Records from a collection
= = =

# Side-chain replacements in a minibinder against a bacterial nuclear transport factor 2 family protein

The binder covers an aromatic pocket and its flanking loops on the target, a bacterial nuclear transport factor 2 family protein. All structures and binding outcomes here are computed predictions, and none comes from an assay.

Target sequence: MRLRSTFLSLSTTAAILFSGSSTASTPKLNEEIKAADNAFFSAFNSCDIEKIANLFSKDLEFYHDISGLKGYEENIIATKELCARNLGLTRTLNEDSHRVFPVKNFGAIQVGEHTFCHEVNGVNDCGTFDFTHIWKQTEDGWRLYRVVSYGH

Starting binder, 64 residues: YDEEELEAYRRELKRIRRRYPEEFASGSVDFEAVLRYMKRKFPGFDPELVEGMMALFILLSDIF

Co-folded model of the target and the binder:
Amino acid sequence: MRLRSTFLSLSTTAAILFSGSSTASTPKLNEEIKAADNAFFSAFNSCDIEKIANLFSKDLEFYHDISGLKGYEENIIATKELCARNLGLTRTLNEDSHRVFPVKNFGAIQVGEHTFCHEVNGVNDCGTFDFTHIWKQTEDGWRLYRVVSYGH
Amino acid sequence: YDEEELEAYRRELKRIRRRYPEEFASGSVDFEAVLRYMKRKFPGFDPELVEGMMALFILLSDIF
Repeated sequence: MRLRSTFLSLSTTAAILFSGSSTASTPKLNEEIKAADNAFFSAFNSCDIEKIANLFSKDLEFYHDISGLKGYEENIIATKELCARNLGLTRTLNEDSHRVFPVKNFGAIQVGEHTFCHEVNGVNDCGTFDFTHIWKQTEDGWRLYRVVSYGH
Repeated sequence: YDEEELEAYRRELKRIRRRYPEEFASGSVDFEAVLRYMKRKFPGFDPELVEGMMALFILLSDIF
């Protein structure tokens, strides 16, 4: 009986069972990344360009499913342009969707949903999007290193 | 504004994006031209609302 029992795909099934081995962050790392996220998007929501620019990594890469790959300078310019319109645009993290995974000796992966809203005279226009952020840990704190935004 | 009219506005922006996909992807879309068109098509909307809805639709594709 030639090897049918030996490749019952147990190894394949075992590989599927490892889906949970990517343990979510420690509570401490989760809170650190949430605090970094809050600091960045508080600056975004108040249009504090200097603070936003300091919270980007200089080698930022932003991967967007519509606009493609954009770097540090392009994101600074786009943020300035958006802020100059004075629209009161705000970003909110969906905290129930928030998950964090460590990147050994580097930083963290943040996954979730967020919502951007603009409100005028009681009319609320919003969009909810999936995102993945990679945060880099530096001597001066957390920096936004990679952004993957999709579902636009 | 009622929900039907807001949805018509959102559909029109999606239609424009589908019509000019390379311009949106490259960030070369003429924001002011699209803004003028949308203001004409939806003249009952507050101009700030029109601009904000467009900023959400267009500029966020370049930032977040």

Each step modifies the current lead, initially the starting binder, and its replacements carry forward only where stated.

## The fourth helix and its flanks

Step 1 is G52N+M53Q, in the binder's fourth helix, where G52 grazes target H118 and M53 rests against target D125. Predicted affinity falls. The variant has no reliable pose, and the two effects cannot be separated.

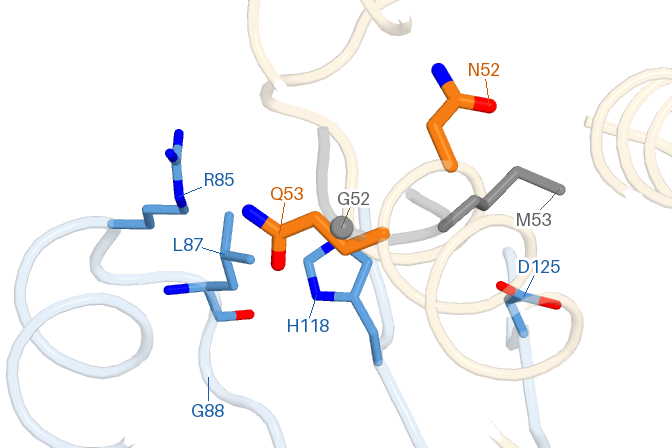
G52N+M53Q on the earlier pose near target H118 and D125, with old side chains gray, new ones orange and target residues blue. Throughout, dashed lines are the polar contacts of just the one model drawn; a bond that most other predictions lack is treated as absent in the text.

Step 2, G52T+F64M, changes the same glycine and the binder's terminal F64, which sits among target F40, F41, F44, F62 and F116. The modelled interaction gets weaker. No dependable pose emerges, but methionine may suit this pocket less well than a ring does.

= = =

▶ **EXERCISE DESCRIPTION**: Only lines of the data holding the word "transport" go in the answer. Please copy each of them.

▶ **YOUR SOLUTION**:
# Side-chain replacements in a minibinder against a bacterial nuclear transport factor 2 family protein
The binder covers an aromatic pocket and its flanking loops on the target, a bacterial nuclear transport factor 2 family protein. All structures and binding outcomes here are computed predictions, and none comes from an assay.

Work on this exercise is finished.